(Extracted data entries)
== Segment start ==

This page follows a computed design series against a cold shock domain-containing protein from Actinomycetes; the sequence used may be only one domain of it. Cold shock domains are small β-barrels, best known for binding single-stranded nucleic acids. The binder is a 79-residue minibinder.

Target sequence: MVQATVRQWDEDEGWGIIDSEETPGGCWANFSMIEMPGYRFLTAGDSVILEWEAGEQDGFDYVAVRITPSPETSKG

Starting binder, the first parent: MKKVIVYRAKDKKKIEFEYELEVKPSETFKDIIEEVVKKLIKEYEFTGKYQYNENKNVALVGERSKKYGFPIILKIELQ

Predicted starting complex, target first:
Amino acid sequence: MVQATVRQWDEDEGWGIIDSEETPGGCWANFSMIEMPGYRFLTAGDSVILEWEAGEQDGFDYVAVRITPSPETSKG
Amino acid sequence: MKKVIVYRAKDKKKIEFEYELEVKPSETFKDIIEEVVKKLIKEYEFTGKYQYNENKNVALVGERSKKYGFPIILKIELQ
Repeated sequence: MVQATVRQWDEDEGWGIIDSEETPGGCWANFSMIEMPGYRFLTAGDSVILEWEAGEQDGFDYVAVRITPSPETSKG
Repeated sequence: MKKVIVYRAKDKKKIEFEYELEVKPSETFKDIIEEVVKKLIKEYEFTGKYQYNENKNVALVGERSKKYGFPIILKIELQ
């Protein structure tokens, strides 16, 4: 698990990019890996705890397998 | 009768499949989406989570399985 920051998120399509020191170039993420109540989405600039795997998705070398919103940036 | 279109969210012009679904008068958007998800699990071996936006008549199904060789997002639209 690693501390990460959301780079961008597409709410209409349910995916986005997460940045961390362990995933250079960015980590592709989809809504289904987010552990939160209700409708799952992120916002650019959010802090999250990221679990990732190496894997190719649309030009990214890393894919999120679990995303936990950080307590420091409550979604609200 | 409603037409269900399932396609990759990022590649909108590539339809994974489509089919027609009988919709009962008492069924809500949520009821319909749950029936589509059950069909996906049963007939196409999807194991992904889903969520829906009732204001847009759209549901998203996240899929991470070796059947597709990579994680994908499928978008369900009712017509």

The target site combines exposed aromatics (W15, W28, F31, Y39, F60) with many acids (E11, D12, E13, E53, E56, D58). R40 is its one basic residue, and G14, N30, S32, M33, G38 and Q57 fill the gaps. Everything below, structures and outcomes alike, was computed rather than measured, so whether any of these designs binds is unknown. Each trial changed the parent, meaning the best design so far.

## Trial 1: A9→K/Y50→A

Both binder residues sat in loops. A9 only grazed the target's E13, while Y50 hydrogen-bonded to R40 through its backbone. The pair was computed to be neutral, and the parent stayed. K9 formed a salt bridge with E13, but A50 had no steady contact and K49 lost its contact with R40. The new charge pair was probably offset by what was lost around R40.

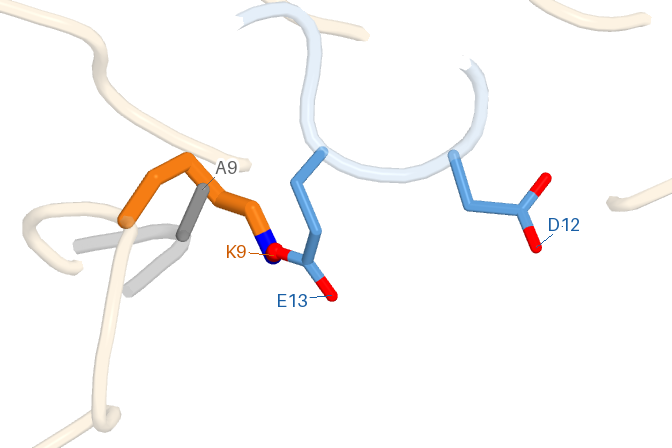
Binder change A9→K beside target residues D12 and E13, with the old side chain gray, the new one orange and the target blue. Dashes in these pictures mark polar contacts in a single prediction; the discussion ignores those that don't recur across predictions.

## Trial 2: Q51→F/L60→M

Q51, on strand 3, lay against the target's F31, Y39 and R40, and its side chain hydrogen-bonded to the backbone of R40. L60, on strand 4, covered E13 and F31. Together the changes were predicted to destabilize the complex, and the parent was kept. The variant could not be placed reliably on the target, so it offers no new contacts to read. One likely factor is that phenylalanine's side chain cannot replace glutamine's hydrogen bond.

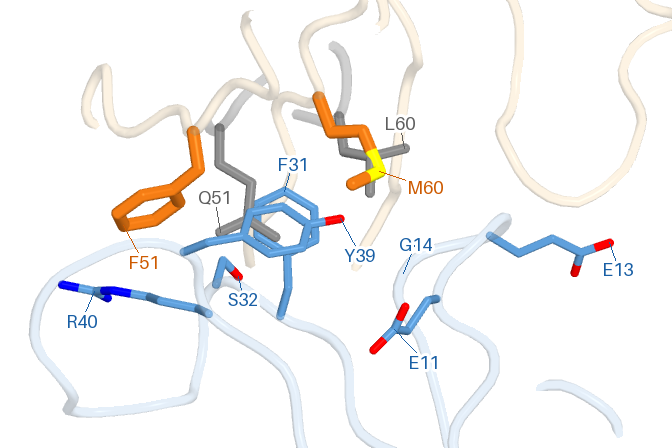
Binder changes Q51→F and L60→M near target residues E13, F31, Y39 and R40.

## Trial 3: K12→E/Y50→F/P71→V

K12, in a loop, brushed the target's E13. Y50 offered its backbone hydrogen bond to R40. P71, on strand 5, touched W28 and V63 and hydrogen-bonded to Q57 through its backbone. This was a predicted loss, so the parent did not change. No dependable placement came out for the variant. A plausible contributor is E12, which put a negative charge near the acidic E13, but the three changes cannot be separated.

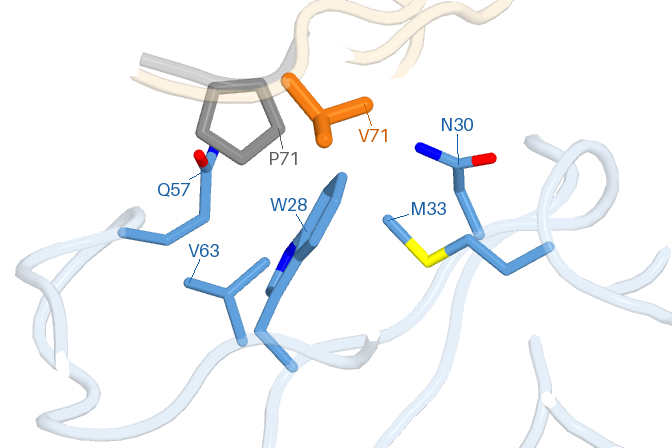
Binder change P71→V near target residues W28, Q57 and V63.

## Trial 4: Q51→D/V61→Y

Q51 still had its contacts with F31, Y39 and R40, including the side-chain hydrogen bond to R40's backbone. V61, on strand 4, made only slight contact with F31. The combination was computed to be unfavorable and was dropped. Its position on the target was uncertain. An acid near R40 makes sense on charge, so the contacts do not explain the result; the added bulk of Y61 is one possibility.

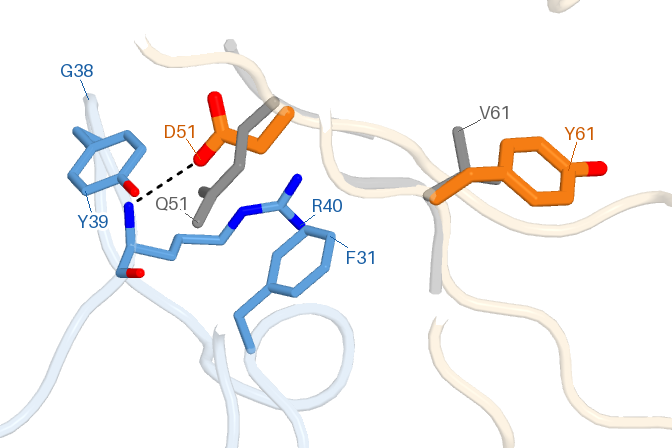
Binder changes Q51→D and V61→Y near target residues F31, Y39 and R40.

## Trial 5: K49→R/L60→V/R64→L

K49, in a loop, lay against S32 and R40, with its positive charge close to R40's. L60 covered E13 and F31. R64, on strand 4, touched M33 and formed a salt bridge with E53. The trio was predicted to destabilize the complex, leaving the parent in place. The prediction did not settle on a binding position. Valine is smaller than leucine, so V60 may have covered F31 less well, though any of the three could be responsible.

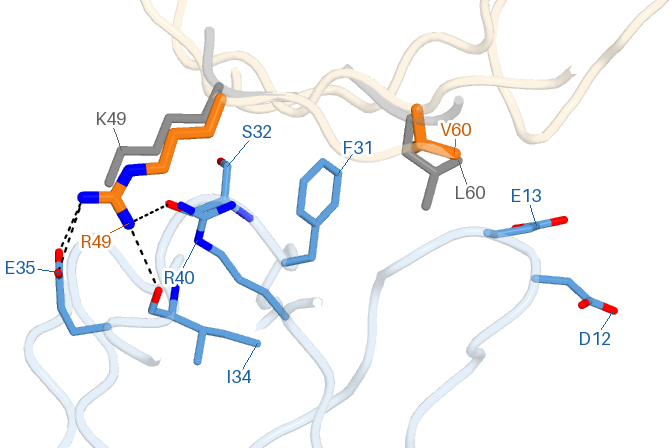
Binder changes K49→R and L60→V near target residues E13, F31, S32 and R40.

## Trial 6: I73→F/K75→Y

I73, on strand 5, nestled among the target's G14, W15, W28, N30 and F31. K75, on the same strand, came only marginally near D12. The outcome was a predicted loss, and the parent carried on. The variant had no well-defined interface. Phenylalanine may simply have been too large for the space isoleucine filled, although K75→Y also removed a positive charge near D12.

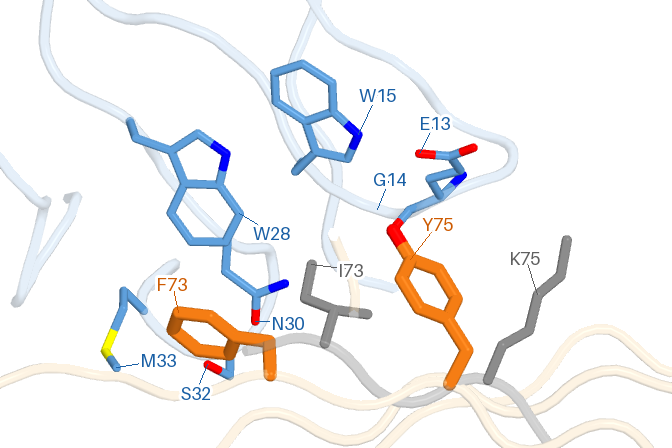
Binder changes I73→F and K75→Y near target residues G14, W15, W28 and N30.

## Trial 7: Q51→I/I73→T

== Segment end ==

Given the records above, return the lines starting at the one that holds "## Trial 1: A9→K/Y50→A" and ending at the one that holds "## Trial 2: Q51→F/L60→M", exactly, and nothing besides; leave every picture out.

Exercise answer →
## Trial 1: A9→K/Y50→A

Both binder residues sat in loops. A9 only grazed the target's E13, while Y50 hydrogen-bonded to R40 through its backbone. The pair was computed to be neutral, and the parent stayed. K9 formed a salt bridge with E13, but A50 had no steady contact and K49 lost its contact with R40. The new charge pair was probably offset by what was lost around R40.

Binder change A9→K beside target residues D12 and E13, with the old side chain gray, the new one orange and the target blue. Dashes in these pictures mark polar contacts in a single prediction; the discussion ignores those that don't recur across predictions.

## Trial 2: Q51→F/L60→M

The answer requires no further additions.